The Russian Internet Research Agency, operating out of Saint Petersburg, demonstrated during the United States elections in two thousand sixteen how perception could be engineered cheaply.
Instead of planting articles in newspapers, so-called troll farms were established, employing hundreds of people who managed thousands of fake Facebook and Twitter accounts while posing as Americans.
They organized fictitious protests, fueled racial hatred, and created polarization.
The method was faster, but still limited by the need for English-language proficiency and manual graphic content production.
Metreweli’s warning points to the third and most dangerous generation of information warfare, driven by generative artificial intelligence.
This technology has removed the two main constraints of the past: cost and language skill.
Israel, situated at the center of a geopolitical conflict, has also become a key testing ground for these technologies.
Over the past year, Iranian influence networks were exposed using the “Doppelganger” technique, the precise replication of well-known news websites with slight changes to the web address, embedding false articles to undermine public morale.
The greatest danger, as Metreweli emphasized, is not a specific lie, but the creation of what she described as the “liar’s dividend,” a reality in which the public stops believing anything it sees or hears, even when it is entirely true.
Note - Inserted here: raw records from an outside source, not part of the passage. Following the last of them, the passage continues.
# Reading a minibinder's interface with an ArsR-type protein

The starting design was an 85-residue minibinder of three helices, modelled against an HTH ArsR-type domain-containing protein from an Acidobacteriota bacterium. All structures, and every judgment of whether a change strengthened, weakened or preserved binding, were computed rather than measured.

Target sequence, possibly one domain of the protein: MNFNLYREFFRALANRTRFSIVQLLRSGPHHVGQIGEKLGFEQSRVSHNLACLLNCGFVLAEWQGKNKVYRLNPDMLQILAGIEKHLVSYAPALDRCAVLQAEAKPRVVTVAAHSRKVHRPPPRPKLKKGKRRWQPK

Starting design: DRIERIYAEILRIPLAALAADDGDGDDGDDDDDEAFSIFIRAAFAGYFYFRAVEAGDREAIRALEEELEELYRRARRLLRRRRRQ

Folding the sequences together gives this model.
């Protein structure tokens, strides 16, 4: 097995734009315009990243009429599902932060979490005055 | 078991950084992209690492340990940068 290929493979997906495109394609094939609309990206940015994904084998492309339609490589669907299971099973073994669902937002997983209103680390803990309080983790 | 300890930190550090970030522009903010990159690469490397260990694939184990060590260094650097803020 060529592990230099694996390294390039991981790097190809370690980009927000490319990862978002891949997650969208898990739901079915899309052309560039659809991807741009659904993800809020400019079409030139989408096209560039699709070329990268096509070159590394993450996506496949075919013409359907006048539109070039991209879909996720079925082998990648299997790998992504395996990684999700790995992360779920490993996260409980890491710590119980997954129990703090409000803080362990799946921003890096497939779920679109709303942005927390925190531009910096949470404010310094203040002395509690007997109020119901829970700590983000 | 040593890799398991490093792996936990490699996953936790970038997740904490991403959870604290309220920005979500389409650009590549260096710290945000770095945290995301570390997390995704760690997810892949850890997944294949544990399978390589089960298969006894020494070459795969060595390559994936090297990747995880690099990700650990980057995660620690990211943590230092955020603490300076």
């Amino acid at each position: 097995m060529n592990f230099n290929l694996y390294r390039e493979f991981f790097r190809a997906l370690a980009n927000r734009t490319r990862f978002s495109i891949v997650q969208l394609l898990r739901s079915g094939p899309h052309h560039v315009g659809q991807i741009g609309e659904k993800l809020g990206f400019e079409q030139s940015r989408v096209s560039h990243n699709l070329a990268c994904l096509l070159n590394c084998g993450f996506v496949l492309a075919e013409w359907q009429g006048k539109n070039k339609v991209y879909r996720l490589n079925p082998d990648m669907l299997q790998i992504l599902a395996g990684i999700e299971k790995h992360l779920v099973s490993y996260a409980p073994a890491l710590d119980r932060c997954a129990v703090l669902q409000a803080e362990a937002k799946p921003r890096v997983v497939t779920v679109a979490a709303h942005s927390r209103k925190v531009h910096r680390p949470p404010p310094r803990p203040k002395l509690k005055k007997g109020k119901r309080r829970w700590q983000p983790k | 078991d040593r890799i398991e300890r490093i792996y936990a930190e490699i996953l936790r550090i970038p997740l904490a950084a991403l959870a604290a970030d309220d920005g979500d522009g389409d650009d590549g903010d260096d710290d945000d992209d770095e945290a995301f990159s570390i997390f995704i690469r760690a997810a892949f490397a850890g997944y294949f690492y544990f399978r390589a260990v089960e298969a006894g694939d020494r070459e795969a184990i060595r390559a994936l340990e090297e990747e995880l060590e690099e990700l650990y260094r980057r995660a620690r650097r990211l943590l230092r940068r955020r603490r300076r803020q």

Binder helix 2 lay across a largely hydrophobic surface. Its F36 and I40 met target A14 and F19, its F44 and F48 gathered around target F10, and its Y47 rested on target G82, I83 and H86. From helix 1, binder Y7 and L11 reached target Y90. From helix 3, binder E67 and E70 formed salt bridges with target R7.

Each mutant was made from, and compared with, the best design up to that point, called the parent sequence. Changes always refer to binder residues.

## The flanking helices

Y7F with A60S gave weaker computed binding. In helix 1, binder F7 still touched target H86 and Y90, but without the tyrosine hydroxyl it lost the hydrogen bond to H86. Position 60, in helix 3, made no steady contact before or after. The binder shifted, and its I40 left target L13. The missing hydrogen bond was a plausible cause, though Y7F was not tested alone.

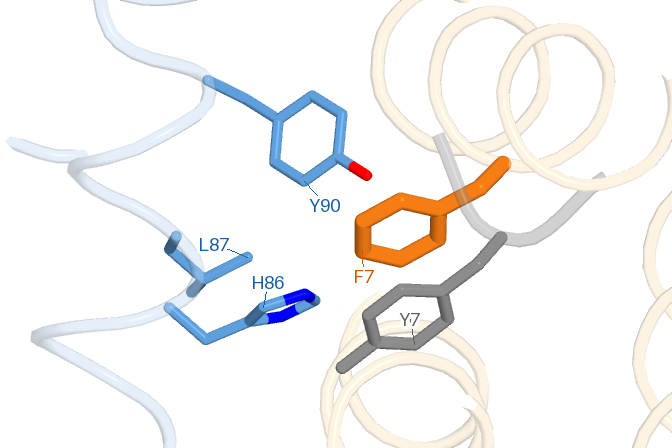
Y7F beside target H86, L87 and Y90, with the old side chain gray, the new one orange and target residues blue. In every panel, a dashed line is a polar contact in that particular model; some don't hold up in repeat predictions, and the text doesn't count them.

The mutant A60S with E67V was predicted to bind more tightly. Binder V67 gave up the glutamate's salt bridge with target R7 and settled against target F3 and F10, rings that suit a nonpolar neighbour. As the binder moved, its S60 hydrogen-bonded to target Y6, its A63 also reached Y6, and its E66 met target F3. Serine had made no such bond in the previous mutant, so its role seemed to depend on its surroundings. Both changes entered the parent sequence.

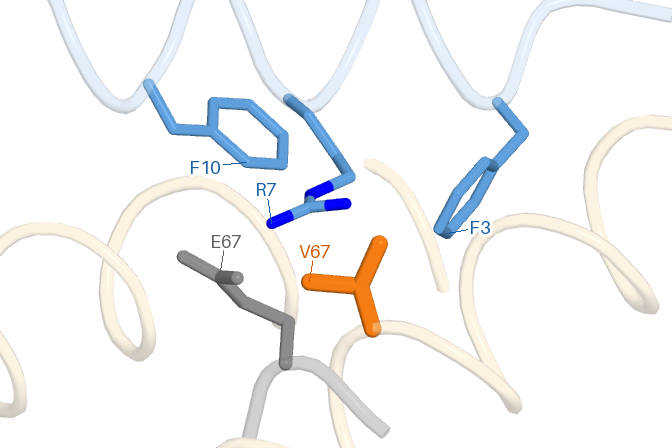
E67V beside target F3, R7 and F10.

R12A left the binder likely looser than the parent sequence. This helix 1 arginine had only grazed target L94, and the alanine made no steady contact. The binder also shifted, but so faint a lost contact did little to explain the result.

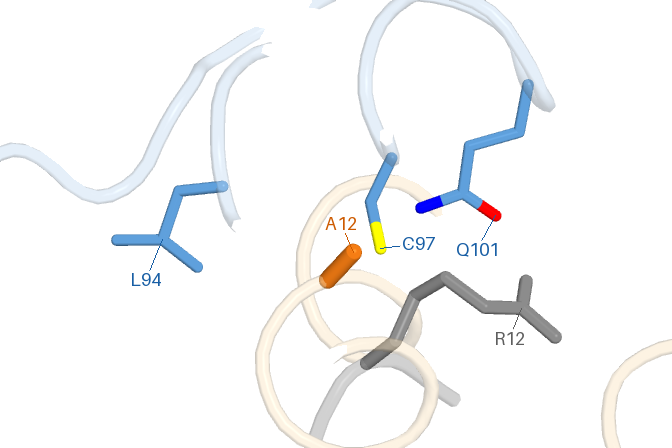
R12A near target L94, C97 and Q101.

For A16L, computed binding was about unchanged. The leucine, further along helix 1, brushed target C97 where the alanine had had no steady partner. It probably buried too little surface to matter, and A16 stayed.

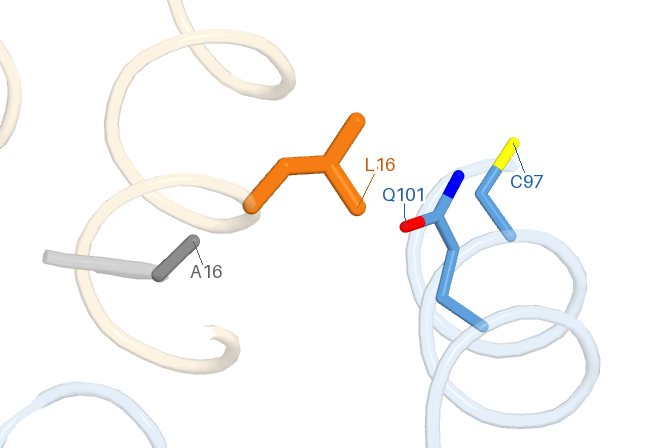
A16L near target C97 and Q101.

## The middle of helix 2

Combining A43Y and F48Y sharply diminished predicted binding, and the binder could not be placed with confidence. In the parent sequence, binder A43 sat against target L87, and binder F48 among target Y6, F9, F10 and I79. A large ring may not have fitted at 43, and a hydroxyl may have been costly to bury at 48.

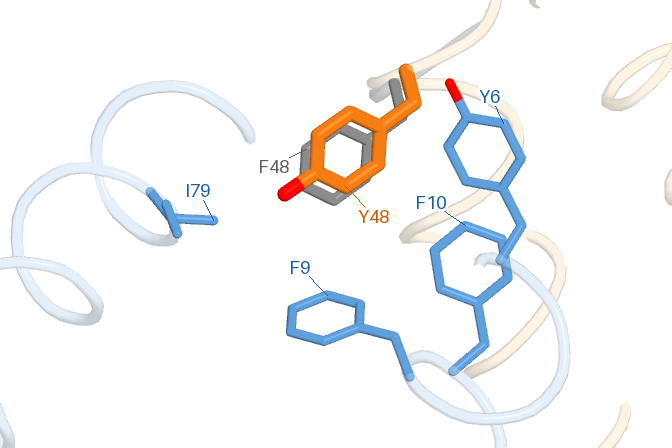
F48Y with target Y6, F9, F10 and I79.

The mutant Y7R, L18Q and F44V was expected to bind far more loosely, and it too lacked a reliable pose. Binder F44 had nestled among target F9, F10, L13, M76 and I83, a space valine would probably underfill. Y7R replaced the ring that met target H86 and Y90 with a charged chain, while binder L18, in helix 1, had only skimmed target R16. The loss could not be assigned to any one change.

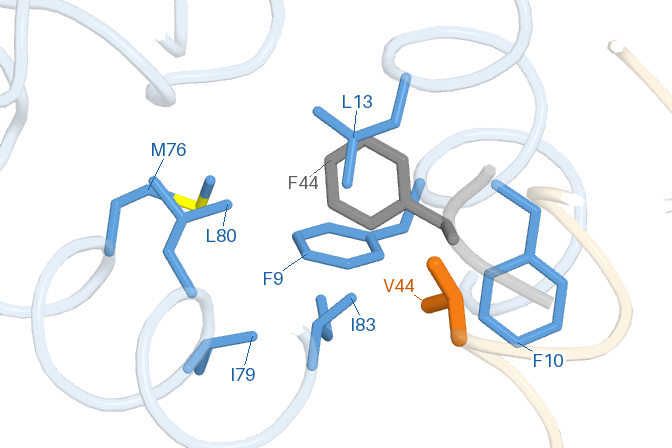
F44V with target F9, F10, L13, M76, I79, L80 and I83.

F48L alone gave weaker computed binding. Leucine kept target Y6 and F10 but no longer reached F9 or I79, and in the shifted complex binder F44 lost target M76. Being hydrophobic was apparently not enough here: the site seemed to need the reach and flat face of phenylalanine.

In such a situation, the shared foundation of democratic society erodes, achieving precisely the strategic objective sought by actors in Moscow and Tehran.
Her speech coincided with a visit by British Prime Minister Keir Starmer to Berlin for peace talks regarding Ukraine.
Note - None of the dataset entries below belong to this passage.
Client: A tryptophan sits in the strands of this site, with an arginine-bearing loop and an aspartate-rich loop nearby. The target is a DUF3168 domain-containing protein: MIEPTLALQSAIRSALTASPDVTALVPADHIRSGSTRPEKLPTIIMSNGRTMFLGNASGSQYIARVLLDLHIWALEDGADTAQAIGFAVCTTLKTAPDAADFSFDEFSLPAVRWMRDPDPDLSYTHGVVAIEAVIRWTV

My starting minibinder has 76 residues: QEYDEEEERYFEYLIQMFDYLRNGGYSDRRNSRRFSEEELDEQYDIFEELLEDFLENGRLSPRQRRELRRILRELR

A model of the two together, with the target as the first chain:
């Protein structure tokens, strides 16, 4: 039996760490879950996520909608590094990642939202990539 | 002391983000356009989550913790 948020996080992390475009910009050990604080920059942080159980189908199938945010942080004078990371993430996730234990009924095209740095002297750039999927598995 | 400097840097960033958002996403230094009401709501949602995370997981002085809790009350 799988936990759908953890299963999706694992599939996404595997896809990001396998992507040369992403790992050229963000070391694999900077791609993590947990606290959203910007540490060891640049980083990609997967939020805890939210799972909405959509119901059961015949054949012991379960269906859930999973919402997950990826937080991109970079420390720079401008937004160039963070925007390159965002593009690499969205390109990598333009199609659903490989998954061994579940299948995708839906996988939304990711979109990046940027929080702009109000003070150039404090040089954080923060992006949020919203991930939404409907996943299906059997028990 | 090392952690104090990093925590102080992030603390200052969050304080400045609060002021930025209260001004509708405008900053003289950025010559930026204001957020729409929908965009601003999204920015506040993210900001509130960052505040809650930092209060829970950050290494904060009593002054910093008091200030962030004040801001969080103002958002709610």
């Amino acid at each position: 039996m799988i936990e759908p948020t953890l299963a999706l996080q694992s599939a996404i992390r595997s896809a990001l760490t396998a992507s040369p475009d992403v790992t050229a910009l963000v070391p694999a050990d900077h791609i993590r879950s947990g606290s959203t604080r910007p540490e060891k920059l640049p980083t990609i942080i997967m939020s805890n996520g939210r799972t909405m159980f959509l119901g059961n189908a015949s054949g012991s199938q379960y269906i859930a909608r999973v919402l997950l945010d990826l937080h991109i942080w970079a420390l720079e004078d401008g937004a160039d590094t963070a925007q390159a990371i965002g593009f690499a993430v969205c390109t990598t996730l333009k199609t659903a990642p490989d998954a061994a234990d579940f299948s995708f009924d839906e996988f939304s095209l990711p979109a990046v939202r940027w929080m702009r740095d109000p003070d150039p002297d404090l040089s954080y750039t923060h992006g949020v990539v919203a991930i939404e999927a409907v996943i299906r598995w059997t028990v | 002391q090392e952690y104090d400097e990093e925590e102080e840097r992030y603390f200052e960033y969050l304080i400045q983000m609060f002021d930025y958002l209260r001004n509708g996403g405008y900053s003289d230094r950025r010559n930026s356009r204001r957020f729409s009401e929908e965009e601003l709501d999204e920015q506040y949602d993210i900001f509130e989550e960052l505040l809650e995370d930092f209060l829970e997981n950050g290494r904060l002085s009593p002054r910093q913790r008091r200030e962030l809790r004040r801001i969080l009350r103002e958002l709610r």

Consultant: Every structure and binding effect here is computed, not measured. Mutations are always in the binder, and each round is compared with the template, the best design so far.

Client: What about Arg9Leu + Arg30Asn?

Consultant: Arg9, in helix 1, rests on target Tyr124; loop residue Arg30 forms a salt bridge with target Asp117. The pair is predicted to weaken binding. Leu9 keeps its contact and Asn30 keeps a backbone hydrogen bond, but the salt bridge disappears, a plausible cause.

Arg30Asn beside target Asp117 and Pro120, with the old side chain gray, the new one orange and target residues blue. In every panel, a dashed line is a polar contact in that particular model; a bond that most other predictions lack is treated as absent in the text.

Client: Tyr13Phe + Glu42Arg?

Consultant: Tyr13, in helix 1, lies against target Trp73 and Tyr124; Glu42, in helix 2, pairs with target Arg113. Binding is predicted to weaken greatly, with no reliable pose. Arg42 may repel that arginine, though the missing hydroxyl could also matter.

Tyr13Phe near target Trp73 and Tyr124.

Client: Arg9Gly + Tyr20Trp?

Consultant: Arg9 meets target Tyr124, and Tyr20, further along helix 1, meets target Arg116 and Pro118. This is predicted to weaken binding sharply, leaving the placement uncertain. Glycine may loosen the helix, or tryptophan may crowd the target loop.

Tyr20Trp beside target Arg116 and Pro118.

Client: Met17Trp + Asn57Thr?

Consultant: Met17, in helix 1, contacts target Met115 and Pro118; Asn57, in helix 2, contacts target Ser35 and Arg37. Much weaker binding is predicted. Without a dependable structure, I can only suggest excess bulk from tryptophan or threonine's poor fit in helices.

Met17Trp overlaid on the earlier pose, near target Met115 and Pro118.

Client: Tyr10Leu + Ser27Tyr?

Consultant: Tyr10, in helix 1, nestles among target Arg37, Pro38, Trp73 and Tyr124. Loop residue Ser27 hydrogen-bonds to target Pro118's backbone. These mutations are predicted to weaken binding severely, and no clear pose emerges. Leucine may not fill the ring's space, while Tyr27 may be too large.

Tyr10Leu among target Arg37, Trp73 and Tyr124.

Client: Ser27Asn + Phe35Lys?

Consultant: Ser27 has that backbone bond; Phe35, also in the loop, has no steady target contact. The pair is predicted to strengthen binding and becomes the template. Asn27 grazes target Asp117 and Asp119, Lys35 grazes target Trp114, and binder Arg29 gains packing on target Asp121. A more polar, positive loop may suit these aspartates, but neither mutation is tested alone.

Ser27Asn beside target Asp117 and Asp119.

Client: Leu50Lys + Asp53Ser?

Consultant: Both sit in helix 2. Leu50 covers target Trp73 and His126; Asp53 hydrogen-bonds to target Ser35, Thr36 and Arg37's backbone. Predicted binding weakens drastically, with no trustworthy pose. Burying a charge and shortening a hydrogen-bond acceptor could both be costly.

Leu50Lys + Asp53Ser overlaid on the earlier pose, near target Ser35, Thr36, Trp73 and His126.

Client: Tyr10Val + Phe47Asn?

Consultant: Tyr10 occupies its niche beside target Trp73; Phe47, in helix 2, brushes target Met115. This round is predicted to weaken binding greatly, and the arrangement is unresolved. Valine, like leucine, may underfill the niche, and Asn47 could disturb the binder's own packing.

Metreweli accused Russian President Vladimir Putin of “dragging his feet” in negotiations and conducting warfare in the “gray zone,” the space between peace and full-scale war.
She described acts of sabotage, state-backed arson, propaganda, and cyber warfare designed to “identify and exploit fractures within our societies.” These remarks align with reports across Europe and the United States of increased espionage and sabotage attempts targeting critical infrastructure by hostile actors.
Unlike some of her predecessors, Metreweli chose not to explicitly warn of the Chinese threat, despite earlier reports of systematic Chinese use of British research for military purposes.
One of the most striking points in her speech concerned the influence of technology tycoons.
Metreweli referred, both implicitly and directly, to the dynamics surrounding Elon Musk, the owner of X, formerly Twitter, as a clear example of her thesis.
In two thousand twenty-four, Musk was regarded as the most influential unelected individual in the world, with direct access to President Donald Trump.
The relationship between the two, once close, has deteriorated in recent months, with Trump threatening government contracts held by SpaceX and Tesla, while Musk claimed Trump would not have won the presidency without his support.
This collision between capital, government, and technology illustrates Metreweli’s central argument: power is shifting from states to corporations, rendering the international arena increasingly unstable.
A prominent example can be seen in recent reports of tensions between the European Union and the Trump administration amid European investigations into major American technology companies.